St. Albert hockey referee Lacey Senuk dropped the first puck at the first Professional Women's Hockey League game (PWHL) at Toronto's Mattamy Athletic Centre on Jan. 1.
“I had to make a phone call and ask very kindly if they could remove me from a (different) game, but it was a huge honour to be a part of this," Senuk said.
With a sold-out crowd of 2, 537 and about 2.9 million people watching on television, according to a CBC article, Senuk admits the nerves she felt from the players, officials, and herself.
“There were nerves, but the first call you make, the first time you blow your whistle, you’re like, ‘Oh, it’s all gone.’ Because then you’re now playing hockey. You know what you’re doing.”
Senuk said she has officiated games in past female hockey leagues like the PHF, PWHPA, CWHL and NWHL. But she feels the PWHL will be different, as it marks a new beginning for professional female hockey.
“It’s like what I said to the players, to the two setters: ‘Let’s make history.’ Because that’s exactly what it was, right? It was a new era and new chapter of professional women’s hockey.”
The referee, who cut her teeth reffing in St.

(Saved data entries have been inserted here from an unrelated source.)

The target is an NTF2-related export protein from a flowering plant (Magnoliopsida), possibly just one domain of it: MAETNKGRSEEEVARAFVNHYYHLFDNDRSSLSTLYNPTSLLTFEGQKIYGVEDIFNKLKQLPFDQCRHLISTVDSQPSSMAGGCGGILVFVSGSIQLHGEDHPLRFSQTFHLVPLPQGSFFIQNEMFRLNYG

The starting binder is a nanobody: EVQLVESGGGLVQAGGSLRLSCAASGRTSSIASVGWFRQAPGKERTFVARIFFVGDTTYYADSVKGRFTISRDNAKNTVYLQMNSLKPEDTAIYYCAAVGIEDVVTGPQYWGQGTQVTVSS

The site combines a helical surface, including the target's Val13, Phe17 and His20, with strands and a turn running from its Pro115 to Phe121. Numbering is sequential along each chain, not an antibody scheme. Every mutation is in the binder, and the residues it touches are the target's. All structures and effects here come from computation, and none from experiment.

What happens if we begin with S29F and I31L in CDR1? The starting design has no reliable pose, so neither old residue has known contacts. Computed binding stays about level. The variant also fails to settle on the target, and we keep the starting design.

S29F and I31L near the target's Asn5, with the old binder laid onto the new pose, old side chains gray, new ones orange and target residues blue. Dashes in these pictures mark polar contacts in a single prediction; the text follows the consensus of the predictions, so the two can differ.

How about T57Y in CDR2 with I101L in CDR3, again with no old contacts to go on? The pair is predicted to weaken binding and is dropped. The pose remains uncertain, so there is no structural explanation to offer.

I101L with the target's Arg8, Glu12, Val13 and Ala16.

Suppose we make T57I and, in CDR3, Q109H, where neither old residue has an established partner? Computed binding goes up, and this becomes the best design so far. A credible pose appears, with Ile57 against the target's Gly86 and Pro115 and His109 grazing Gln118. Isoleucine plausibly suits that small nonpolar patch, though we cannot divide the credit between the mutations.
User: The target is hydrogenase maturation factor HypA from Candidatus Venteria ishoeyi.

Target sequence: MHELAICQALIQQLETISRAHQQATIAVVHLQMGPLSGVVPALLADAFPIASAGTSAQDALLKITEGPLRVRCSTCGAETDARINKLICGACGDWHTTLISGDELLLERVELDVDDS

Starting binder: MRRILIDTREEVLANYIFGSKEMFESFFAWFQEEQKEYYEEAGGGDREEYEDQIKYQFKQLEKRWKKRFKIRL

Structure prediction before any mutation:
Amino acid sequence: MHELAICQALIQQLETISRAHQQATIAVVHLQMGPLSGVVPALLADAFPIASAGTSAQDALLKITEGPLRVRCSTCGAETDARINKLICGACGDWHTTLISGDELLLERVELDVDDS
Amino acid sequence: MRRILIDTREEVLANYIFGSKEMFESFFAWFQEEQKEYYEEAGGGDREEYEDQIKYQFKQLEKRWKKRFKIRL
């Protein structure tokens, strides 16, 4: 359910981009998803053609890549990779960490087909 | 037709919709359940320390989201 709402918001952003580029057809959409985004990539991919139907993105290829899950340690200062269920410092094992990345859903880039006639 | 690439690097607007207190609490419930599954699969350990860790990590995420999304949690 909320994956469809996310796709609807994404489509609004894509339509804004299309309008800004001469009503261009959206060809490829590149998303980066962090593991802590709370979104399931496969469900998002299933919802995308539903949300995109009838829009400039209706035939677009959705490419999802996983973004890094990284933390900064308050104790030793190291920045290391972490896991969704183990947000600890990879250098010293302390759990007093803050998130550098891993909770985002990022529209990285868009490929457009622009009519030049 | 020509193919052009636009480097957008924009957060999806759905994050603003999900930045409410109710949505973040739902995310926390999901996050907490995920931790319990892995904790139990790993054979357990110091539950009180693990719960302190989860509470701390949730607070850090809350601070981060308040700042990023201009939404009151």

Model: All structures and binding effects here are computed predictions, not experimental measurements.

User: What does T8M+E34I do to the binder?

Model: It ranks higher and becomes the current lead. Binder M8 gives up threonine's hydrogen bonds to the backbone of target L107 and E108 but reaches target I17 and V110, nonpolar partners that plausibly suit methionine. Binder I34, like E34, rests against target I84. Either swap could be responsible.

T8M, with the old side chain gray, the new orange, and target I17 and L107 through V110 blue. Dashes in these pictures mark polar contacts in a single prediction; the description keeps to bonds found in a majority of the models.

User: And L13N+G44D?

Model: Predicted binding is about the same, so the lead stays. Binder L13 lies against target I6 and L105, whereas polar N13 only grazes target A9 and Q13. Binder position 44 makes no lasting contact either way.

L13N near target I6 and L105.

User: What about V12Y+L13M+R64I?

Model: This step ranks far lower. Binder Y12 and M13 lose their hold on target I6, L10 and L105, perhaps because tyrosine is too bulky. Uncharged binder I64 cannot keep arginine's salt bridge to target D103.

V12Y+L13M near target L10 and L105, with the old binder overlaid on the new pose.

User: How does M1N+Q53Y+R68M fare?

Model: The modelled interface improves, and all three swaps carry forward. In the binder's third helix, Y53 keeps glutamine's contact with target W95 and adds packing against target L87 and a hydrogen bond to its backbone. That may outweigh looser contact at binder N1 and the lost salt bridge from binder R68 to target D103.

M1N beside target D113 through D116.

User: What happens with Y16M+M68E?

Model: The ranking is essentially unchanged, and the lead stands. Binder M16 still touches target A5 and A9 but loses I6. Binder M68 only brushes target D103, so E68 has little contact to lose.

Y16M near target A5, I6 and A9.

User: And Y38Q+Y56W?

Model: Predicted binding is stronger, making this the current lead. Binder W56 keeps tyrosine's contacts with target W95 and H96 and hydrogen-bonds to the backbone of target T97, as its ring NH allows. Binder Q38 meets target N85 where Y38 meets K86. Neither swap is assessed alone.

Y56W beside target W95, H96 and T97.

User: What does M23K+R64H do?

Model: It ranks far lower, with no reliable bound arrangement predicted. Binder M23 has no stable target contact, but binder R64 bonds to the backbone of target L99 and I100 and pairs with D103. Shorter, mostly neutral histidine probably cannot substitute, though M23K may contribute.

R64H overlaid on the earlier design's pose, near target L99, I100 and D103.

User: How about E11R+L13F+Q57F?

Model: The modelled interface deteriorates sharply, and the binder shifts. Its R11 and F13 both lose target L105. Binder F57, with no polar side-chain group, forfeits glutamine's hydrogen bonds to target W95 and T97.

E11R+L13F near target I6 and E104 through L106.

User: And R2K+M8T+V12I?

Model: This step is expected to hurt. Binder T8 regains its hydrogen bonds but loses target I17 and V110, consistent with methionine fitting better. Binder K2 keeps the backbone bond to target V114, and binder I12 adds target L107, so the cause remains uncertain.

Albert, said she had fun at the monumental game she describes as an evolution to female hockey, and it has been a “long time coming” to be officiating a pro-female hockey league.

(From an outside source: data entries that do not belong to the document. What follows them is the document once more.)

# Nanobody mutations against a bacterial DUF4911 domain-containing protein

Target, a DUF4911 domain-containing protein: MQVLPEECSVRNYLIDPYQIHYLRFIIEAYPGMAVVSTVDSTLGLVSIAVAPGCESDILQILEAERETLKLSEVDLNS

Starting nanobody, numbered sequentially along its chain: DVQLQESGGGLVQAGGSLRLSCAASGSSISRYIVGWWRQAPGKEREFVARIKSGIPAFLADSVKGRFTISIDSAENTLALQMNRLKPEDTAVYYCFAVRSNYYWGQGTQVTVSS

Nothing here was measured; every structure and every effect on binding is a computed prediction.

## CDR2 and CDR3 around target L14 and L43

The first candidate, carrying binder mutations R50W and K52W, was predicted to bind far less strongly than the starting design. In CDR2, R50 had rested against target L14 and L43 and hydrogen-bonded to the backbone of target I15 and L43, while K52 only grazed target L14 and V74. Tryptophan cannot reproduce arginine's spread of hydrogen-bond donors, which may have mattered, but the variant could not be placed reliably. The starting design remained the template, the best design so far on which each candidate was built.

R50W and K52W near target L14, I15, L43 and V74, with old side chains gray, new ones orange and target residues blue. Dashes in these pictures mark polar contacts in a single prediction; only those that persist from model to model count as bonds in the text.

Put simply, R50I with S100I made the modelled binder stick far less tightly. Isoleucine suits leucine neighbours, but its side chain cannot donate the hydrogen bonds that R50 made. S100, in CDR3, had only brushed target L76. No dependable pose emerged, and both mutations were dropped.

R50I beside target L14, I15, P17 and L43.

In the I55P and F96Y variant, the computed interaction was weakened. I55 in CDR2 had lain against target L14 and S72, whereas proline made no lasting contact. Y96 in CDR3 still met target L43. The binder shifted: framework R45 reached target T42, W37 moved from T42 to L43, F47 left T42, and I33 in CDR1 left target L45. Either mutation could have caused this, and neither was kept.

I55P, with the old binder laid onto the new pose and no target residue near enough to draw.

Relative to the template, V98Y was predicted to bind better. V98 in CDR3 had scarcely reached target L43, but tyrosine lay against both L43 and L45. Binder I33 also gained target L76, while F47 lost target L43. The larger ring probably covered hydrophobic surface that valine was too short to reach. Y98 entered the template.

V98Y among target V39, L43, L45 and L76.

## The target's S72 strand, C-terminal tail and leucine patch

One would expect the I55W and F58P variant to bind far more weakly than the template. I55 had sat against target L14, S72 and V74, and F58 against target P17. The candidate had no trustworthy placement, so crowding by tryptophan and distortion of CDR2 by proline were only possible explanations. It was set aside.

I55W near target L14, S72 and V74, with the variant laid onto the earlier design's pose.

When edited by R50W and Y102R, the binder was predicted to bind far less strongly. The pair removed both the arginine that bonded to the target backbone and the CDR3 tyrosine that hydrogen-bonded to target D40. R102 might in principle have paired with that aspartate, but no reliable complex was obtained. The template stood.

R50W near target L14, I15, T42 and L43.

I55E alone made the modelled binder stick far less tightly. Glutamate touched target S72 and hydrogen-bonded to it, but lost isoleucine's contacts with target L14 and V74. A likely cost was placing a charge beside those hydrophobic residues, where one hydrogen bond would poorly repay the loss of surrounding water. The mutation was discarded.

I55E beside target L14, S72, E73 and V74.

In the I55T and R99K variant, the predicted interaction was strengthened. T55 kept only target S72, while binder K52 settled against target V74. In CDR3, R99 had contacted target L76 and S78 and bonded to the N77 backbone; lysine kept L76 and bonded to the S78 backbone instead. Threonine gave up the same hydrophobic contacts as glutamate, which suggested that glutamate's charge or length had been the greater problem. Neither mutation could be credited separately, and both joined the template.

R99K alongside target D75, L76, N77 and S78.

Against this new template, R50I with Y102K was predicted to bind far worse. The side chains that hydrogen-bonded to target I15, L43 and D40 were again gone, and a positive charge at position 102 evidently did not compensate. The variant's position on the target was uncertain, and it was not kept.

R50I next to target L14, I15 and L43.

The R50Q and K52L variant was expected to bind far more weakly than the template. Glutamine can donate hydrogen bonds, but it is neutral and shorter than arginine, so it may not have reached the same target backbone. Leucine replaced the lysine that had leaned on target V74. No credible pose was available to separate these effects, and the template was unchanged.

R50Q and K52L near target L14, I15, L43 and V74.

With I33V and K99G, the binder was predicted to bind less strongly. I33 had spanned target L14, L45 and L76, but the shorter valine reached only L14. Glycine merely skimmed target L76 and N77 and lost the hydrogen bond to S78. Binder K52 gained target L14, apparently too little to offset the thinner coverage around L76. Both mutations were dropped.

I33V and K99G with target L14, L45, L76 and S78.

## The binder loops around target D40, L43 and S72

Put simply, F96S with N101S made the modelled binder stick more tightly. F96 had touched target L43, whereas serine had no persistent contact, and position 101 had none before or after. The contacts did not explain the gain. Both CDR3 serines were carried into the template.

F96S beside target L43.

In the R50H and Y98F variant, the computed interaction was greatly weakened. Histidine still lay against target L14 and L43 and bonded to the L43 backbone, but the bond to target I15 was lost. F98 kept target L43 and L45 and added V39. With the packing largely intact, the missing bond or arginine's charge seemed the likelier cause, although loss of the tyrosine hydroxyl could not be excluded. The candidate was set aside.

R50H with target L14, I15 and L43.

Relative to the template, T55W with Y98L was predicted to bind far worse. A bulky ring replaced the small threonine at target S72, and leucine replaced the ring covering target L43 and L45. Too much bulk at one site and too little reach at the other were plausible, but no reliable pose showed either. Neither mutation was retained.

Senuk described how she became a referee, which started with playing hockey when she was young, "like every Canadian kid." She loved the sport so much that when she finished high school, she was introduced to refereeing by fellow female players, who told her she would be good at it.
“When you stop playing, there’s kind of that sort of emptiness like, ‘How do you stay involved?’ There’s people that go into coaching; there’s people that go into the athletic side of things. And I chose to go into the officiating side,” Senuk said. “I was good at spending time in the penalty box, so they probably weren’t wrong.”
Senuk has been refereeing games for 15 years, and said the majority of her games within St. Albert and Edmonton were in the male leagues because of the lack of female hockey in Alberta. Being a female referee is no different than being a female hockey player in Alberta.
“You definitely have their doubts the first time you step onto the ice, and they see a ponytail,” Senuk said. “They say like, ‘Oh, it’s a female,’ like, ‘Oh, great.’ But a couple shifts into the game, a couple calls into the game, they change their tune. They’re like, ‘Oh, nope, never mind; knows what she’s doing. We’re good.’”
From officiating games in the Ontario Hockey League (OHL) as she does currently, to working the 2022 winter Olympics in Beijing, Senuk’s refereeing career has allowed her to travel the world. She said it would not have been possible without the St. Albert Minor Hockey Referees Association and referee in chief Joe Becigneul.
“If it wasn’t for that association, who knows what would have happened?" Senuk said. "Everything has been a huge honour and I’ve been super pumped and proud to be a part of it.”